Leave out the pictures and retype all the entries below exactly.

····················

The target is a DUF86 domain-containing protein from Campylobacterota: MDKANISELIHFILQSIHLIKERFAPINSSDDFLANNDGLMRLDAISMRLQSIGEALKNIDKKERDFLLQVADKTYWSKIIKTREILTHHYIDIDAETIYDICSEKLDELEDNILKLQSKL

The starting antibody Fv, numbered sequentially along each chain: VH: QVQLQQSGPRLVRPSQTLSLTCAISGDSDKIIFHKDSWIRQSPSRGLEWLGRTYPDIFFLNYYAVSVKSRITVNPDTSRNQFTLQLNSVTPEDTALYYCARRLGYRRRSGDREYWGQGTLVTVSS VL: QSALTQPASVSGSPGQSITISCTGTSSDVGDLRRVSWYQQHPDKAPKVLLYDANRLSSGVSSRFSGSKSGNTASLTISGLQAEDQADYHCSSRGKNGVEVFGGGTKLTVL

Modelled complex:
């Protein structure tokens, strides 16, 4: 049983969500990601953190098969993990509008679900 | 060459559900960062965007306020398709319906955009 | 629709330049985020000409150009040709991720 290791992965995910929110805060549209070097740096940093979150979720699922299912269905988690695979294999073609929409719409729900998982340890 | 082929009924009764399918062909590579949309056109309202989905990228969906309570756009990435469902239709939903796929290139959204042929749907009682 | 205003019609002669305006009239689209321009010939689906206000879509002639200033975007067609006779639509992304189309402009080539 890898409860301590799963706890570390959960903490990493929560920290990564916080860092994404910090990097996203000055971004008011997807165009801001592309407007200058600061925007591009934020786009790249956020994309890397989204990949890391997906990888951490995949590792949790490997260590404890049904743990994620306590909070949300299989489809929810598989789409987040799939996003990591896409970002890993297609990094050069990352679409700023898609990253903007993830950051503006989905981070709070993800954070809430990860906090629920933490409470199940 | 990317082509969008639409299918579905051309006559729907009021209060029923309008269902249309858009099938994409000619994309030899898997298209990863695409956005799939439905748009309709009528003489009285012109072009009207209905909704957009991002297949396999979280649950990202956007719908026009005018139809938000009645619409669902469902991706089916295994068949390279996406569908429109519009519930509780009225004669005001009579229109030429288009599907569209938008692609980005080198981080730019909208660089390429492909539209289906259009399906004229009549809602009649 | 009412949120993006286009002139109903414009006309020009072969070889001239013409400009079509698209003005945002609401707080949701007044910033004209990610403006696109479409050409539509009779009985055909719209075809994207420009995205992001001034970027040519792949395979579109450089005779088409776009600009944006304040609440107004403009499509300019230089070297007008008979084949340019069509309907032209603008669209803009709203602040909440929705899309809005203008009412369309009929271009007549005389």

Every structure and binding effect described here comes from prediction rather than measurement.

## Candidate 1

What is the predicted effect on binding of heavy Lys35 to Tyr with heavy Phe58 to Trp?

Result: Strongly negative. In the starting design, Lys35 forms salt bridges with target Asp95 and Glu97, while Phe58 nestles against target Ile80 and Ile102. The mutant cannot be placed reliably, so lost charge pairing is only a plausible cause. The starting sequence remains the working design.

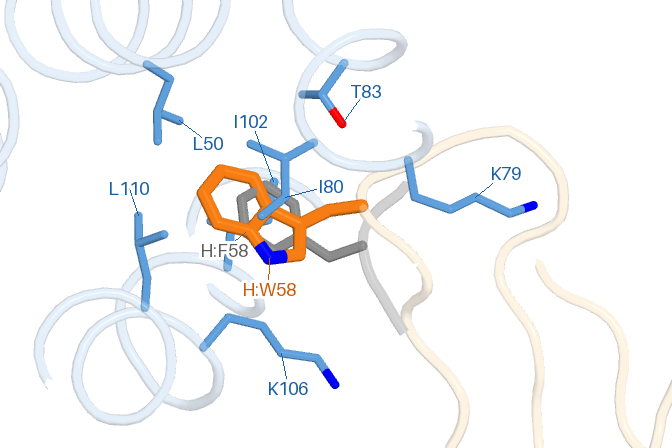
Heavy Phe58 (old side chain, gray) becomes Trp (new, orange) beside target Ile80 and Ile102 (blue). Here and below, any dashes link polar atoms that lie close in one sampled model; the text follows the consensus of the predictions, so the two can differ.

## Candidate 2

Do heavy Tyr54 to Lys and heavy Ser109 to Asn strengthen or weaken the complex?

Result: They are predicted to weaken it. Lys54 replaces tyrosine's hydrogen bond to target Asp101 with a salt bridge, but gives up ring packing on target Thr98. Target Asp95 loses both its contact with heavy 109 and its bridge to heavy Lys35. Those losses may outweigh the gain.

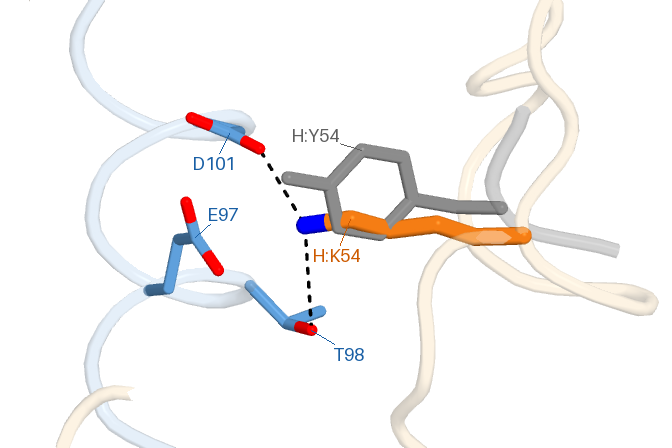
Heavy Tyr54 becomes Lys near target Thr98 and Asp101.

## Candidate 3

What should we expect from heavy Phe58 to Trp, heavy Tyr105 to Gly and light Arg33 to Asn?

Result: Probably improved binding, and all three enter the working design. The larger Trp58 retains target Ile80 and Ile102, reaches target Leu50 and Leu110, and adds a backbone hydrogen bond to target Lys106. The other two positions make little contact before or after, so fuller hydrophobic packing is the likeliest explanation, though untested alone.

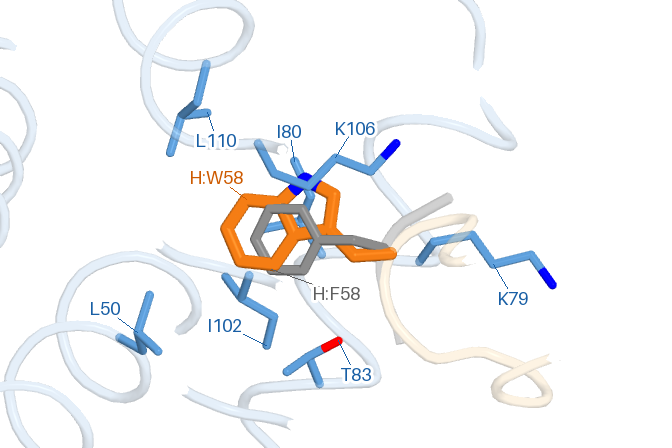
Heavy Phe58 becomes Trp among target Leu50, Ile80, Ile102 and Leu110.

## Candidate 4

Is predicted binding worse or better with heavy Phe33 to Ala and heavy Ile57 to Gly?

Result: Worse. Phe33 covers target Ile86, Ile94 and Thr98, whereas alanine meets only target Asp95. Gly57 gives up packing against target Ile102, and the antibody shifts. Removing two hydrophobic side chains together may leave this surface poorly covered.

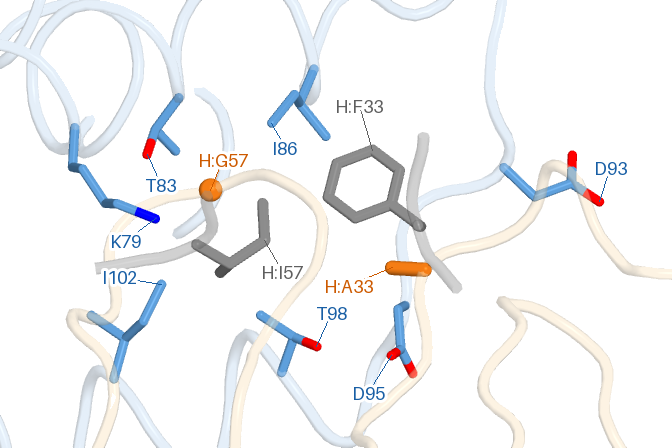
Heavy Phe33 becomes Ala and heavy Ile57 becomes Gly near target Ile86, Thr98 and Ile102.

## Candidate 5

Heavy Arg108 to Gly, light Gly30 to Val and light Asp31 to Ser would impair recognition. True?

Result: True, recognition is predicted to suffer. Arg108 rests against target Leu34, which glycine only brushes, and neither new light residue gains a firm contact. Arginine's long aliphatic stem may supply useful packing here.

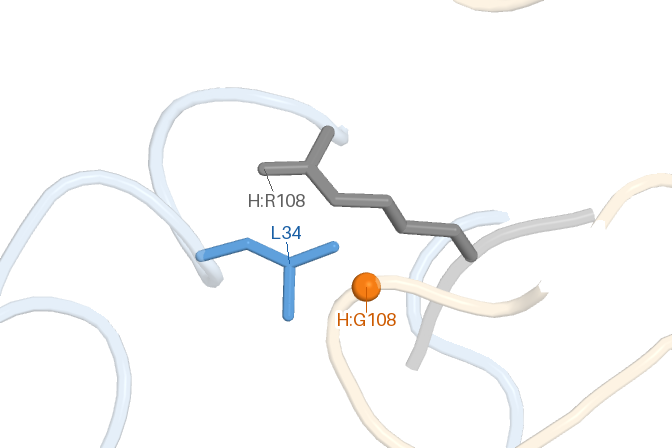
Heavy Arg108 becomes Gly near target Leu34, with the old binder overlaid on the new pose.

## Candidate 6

····················

### Final answer
The target is a DUF86 domain-containing protein from Campylobacterota: MDKANISELIHFILQSIHLIKERFAPINSSDDFLANNDGLMRLDAISMRLQSIGEALKNIDKKERDFLLQVADKTYWSKIIKTREILTHHYIDIDAETIYDICSEKLDELEDNILKLQSKL

The starting antibody Fv, numbered sequentially along each chain: VH: QVQLQQSGPRLVRPSQTLSLTCAISGDSDKIIFHKDSWIRQSPSRGLEWLGRTYPDIFFLNYYAVSVKSRITVNPDTSRNQFTLQLNSVTPEDTALYYCARRLGYRRRSGDREYWGQGTLVTVSS VL: QSALTQPASVSGSPGQSITISCTGTSSDVGDLRRVSWYQQHPDKAPKVLLYDANRLSSGVSSRFSGSKSGNTASLTISGLQAEDQADYHCSSRGKNGVEVFGGGTKLTVL

Modelled complex:
């Protein structure tokens, strides 16, 4: 049983969500990601953190098969993990509008679900 | 060459559900960062965007306020398709319906955009 | 629709330049985020000409150009040709991720 290791992965995910929110805060549209070097740096940093979150979720699922299912269905988690695979294999073609929409719409729900998982340890 | 082929009924009764399918062909590579949309056109309202989905990228969906309570756009990435469902239709939903796929290139959204042929749907009682 | 205003019609002669305006009239689209321009010939689906206000879509002639200033975007067609006779639509992304189309402009080539 890898409860301590799963706890570390959960903490990493929560920290990564916080860092994404910090990097996203000055971004008011997807165009801001592309407007200058600061925007591009934020786009790249956020994309890397989204990949890391997906990888951490995949590792949790490997260590404890049904743990994620306590909070949300299989489809929810598989789409987040799939996003990591896409970002890993297609990094050069990352679409700023898609990253903007993830950051503006989905981070709070993800954070809430990860906090629920933490409470199940 | 990317082509969008639409299918579905051309006559729907009021209060029923309008269902249309858009099938994409000619994309030899898997298209990863695409956005799939439905748009309709009528003489009285012109072009009207209905909704957009991002297949396999979280649950990202956007719908026009005018139809938000009645619409669902469902991706089916295994068949390279996406569908429109519009519930509780009225004669005001009579229109030429288009599907569209938008692609980005080198981080730019909208660089390429492909539209289906259009399906004229009549809602009649 | 009412949120993006286009002139109903414009006309020009072969070889001239013409400009079509698209003005945002609401707080949701007044910033004209990610403006696109479409050409539509009779009985055909719209075809994207420009995205992001001034970027040519792949395979579109450089005779088409776009600009944006304040609440107004403009499509300019230089070297007008008979084949340019069509309907032209603008669209803009709203602040909440929705899309809005203008009412369309009929271009007549005389």

Every structure and binding effect described here comes from prediction rather than measurement.

## Candidate 1

What is the predicted effect on binding of heavy Lys35 to Tyr with heavy Phe58 to Trp?

Result: Strongly negative. In the starting design, Lys35 forms salt bridges with target Asp95 and Glu97, while Phe58 nestles against target Ile80 and Ile102. The mutant cannot be placed reliably, so lost charge pairing is only a plausible cause. The starting sequence remains the working design.

Heavy Phe58 (old side chain, gray) becomes Trp (new, orange) beside target Ile80 and Ile102 (blue). Here and below, any dashes link polar atoms that lie close in one sampled model; the text follows the consensus of the predictions, so the two can differ.

## Candidate 2

Do heavy Tyr54 to Lys and heavy Ser109 to Asn strengthen or weaken the complex?

Result: They are predicted to weaken it. Lys54 replaces tyrosine's hydrogen bond to target Asp101 with a salt bridge, but gives up ring packing on target Thr98. Target Asp95 loses both its contact with heavy 109 and its bridge to heavy Lys35. Those losses may outweigh the gain.

Heavy Tyr54 becomes Lys near target Thr98 and Asp101.

## Candidate 3

What should we expect from heavy Phe58 to Trp, heavy Tyr105 to Gly and light Arg33 to Asn?

Result: Probably improved binding, and all three enter the working design. The larger Trp58 retains target Ile80 and Ile102, reaches target Leu50 and Leu110, and adds a backbone hydrogen bond to target Lys106. The other two positions make little contact before or after, so fuller hydrophobic packing is the likeliest explanation, though untested alone.

Heavy Phe58 becomes Trp among target Leu50, Ile80, Ile102 and Leu110.

## Candidate 4

Is predicted binding worse or better with heavy Phe33 to Ala and heavy Ile57 to Gly?

Result: Worse. Phe33 covers target Ile86, Ile94 and Thr98, whereas alanine meets only target Asp95. Gly57 gives up packing against target Ile102, and the antibody shifts. Removing two hydrophobic side chains together may leave this surface poorly covered.

Heavy Phe33 becomes Ala and heavy Ile57 becomes Gly near target Ile86, Thr98 and Ile102.

## Candidate 5

Heavy Arg108 to Gly, light Gly30 to Val and light Asp31 to Ser would impair recognition. True?

Result: True, recognition is predicted to suffer. Arg108 rests against target Leu34, which glycine only brushes, and neither new light residue gains a firm contact. Arginine's long aliphatic stem may supply useful packing here.

Heavy Arg108 becomes Gly near target Leu34, with the old binder overlaid on the new pose.

## Candidate 6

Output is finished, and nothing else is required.